--- Material for the task ---

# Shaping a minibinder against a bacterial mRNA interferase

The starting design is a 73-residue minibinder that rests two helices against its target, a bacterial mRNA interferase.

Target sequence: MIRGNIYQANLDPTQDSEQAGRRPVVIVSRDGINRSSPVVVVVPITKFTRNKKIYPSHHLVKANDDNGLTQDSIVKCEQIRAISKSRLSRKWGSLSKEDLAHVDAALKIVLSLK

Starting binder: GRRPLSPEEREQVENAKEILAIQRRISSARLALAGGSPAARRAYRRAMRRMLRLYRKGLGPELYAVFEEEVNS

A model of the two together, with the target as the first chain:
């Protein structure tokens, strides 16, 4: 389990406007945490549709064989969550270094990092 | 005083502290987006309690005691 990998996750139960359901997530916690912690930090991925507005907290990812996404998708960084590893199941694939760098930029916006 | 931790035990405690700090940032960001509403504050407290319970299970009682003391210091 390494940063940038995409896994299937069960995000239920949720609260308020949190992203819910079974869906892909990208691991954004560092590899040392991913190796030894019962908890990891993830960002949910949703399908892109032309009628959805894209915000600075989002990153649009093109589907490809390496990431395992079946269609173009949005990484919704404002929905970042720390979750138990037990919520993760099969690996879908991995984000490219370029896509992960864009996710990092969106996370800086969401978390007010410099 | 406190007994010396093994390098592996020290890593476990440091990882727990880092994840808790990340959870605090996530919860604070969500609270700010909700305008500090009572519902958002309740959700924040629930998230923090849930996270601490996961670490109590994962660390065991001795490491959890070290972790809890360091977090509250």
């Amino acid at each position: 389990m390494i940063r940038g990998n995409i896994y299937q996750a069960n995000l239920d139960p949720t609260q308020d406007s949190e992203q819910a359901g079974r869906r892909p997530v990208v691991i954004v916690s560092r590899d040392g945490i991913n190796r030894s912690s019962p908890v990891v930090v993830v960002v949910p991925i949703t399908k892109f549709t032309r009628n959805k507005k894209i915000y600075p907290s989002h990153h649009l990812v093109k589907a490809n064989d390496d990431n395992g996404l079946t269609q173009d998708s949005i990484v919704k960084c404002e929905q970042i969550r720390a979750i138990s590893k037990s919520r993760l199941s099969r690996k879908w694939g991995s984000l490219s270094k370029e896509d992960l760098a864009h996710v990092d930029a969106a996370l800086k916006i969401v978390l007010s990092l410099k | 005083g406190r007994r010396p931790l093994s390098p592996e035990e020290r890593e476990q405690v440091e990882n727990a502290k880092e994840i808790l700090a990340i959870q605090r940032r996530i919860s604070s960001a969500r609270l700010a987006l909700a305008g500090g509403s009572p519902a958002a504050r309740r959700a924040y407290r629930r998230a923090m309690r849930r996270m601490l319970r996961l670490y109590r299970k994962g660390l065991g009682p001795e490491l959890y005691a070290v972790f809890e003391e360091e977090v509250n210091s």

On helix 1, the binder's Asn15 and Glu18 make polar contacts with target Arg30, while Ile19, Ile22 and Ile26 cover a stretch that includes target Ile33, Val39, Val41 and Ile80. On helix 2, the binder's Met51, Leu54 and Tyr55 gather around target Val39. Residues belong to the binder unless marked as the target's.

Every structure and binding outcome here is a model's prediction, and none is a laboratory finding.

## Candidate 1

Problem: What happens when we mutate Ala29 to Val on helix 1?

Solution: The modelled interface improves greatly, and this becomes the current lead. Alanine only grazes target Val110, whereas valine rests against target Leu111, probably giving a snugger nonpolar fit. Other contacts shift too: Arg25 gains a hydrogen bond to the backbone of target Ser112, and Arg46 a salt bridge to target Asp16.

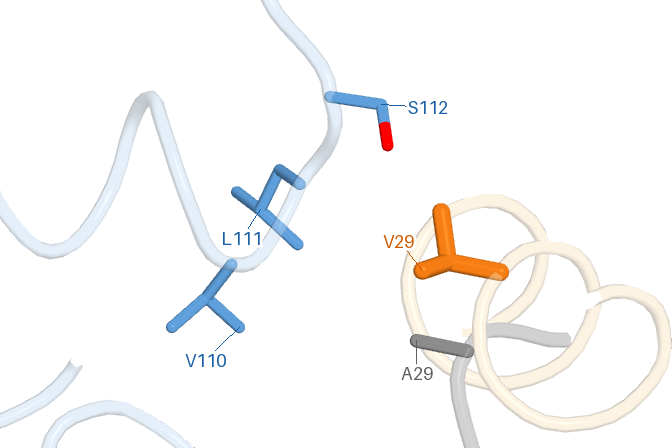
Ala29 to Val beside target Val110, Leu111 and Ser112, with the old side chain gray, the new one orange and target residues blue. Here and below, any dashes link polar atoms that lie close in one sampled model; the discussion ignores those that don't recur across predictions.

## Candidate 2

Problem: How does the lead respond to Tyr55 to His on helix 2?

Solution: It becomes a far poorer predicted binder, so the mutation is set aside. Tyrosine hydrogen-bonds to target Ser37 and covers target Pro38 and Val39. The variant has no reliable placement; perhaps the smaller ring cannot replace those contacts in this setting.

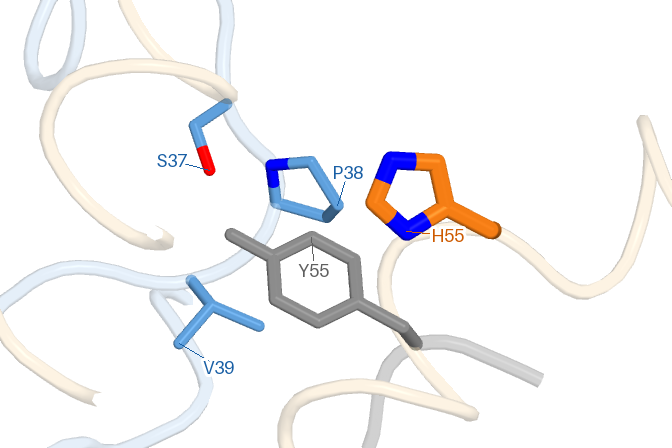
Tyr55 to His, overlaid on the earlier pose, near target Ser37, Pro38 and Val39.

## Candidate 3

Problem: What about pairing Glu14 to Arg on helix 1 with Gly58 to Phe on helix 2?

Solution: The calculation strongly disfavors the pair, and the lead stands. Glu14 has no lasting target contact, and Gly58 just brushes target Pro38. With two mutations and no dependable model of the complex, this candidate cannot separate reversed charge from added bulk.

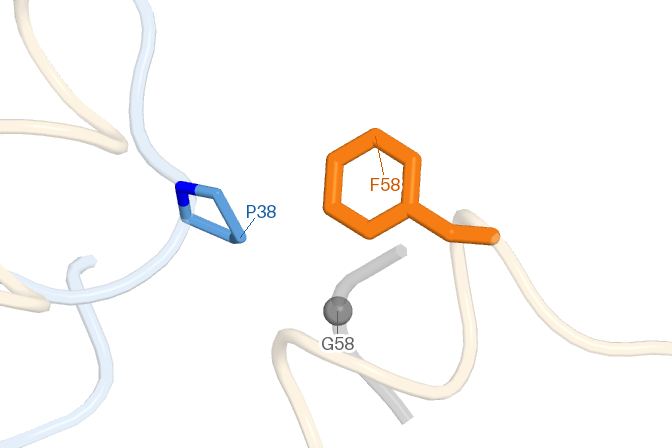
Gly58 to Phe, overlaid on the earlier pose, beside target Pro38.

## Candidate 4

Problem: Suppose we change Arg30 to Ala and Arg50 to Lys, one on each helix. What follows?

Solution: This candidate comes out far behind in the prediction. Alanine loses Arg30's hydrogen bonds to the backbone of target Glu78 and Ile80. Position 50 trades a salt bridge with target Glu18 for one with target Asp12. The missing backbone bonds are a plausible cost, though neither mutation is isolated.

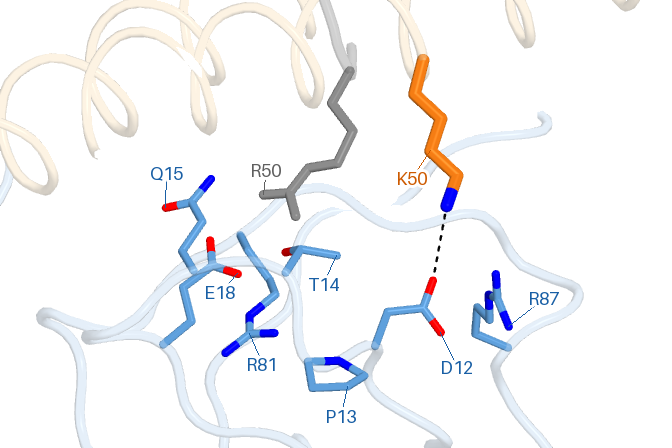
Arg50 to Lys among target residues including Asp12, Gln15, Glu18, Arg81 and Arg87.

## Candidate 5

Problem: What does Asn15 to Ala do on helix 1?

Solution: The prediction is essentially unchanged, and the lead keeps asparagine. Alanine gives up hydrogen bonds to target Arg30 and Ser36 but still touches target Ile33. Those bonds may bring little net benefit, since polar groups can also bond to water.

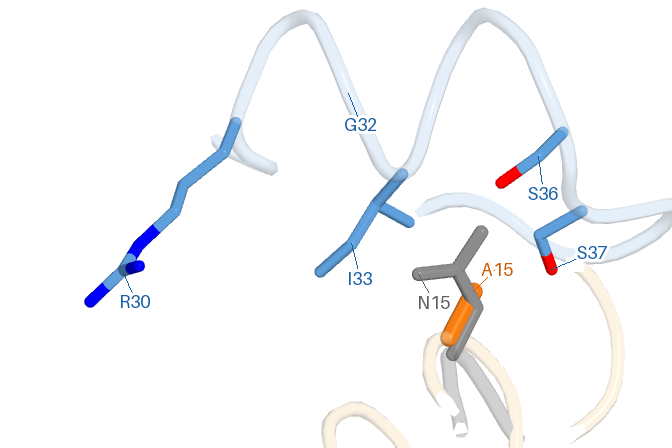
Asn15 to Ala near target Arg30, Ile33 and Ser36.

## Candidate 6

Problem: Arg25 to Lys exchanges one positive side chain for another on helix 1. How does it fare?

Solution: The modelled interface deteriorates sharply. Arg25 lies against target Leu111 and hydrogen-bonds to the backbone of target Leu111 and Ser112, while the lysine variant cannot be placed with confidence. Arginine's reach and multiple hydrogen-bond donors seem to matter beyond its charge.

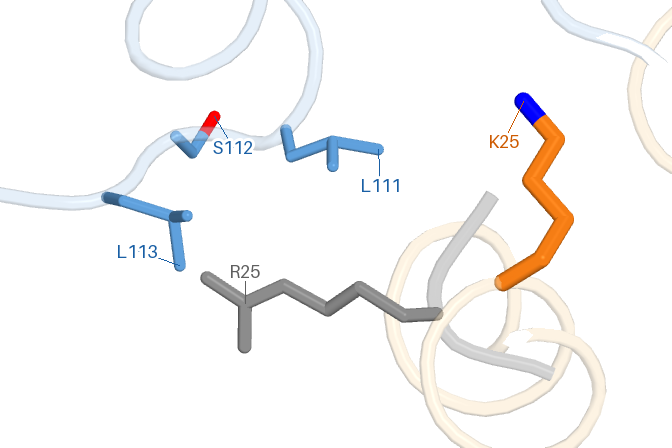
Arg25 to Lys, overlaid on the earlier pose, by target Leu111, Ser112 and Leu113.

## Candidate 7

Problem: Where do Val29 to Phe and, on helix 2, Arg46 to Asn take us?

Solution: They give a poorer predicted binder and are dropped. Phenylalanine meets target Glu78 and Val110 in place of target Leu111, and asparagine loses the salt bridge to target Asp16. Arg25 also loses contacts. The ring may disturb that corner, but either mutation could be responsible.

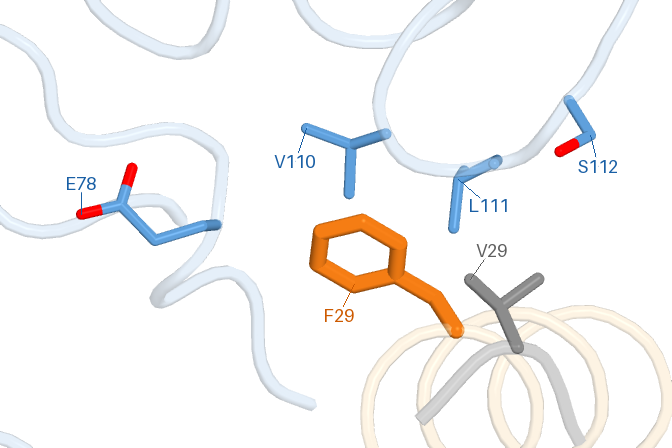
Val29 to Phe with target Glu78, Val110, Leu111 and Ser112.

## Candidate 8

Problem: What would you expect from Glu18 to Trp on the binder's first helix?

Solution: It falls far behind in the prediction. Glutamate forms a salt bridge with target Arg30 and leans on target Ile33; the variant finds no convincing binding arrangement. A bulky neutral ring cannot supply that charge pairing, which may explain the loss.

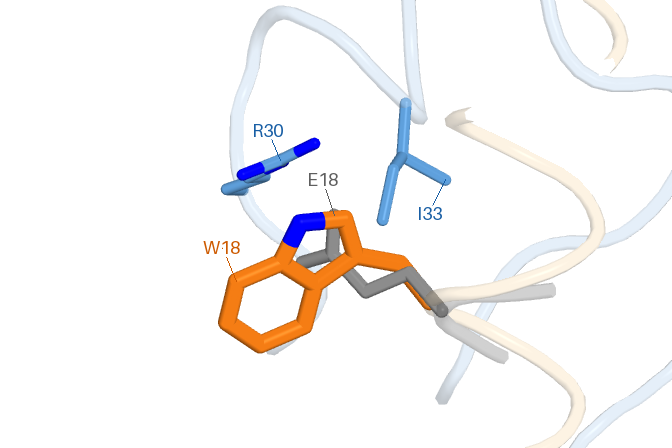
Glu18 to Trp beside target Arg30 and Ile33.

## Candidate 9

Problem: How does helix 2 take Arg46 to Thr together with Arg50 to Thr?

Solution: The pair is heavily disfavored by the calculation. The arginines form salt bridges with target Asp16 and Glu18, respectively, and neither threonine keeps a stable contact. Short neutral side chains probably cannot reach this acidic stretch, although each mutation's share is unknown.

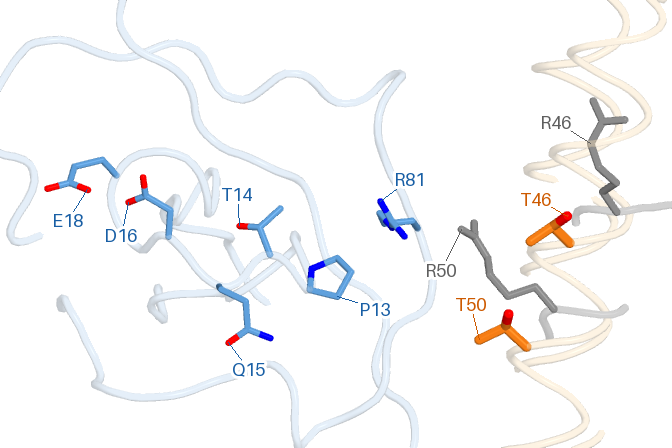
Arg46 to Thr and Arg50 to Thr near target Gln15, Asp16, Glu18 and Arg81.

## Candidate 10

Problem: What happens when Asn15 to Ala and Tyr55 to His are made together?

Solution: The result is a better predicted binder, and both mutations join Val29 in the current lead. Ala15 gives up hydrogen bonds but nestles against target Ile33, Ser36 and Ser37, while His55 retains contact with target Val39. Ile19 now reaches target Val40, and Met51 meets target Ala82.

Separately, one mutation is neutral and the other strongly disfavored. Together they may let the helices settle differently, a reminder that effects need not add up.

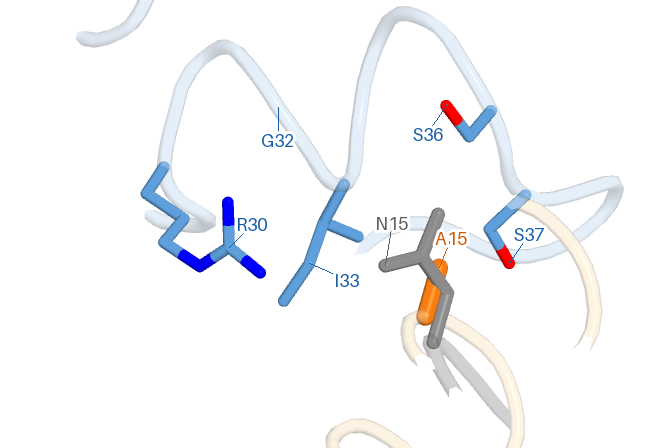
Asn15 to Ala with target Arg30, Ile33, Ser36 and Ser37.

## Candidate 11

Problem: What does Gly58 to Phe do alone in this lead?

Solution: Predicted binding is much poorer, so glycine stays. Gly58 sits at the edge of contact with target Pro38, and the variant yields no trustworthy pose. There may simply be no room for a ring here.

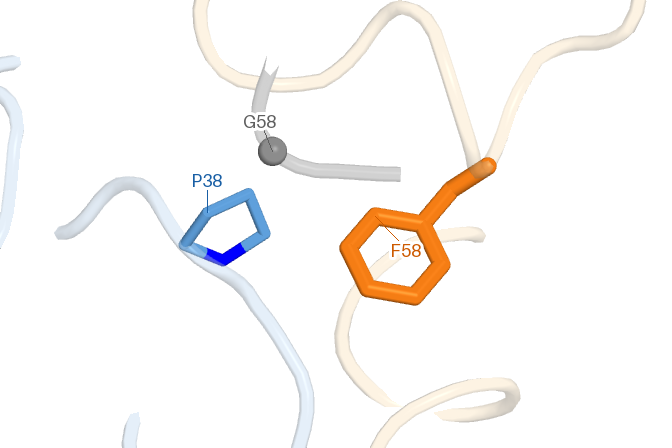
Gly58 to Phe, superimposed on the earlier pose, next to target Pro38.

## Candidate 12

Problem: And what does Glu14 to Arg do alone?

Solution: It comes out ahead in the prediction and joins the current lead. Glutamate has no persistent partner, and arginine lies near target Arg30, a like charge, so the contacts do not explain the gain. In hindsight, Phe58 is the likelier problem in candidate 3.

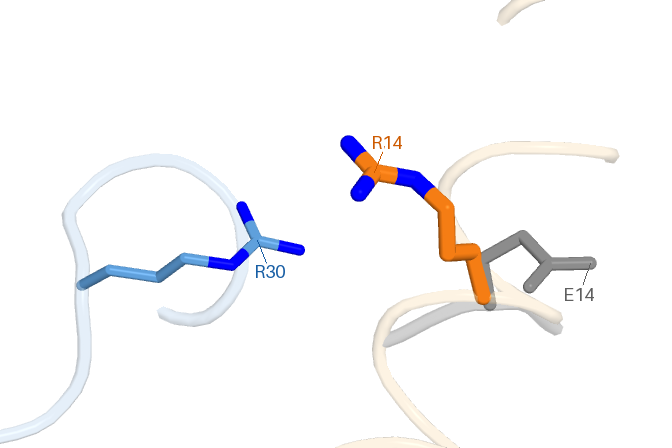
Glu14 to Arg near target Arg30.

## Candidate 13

---

An exact transcription is needed of the lines from the one with "## Candidate 5" to the one with "Problem: What would" above, both ends included, with pictures left out.

## Candidate 5

Problem: What does Asn15 to Ala do on helix 1?

Solution: The prediction is essentially unchanged, and the lead keeps asparagine. Alanine gives up hydrogen bonds to target Arg30 and Ser36 but still touches target Ile33. Those bonds may bring little net benefit, since polar groups can also bond to water.

Asn15 to Ala near target Arg30, Ile33 and Ser36.

## Candidate 6

Problem: Arg25 to Lys exchanges one positive side chain for another on helix 1. How does it fare?

Solution: The modelled interface deteriorates sharply. Arg25 lies against target Leu111 and hydrogen-bonds to the backbone of target Leu111 and Ser112, while the lysine variant cannot be placed with confidence. Arginine's reach and multiple hydrogen-bond donors seem to matter beyond its charge.

Arg25 to Lys, overlaid on the earlier pose, by target Leu111, Ser112 and Leu113.

## Candidate 7

Problem: Where do Val29 to Phe and, on helix 2, Arg46 to Asn take us?

Solution: They give a poorer predicted binder and are dropped. Phenylalanine meets target Glu78 and Val110 in place of target Leu111, and asparagine loses the salt bridge to target Asp16. Arg25 also loses contacts. The ring may disturb that corner, but either mutation could be responsible.

Val29 to Phe with target Glu78, Val110, Leu111 and Ser112.

## Candidate 8

Problem: What would you expect from Glu18 to Trp on the binder's first helix?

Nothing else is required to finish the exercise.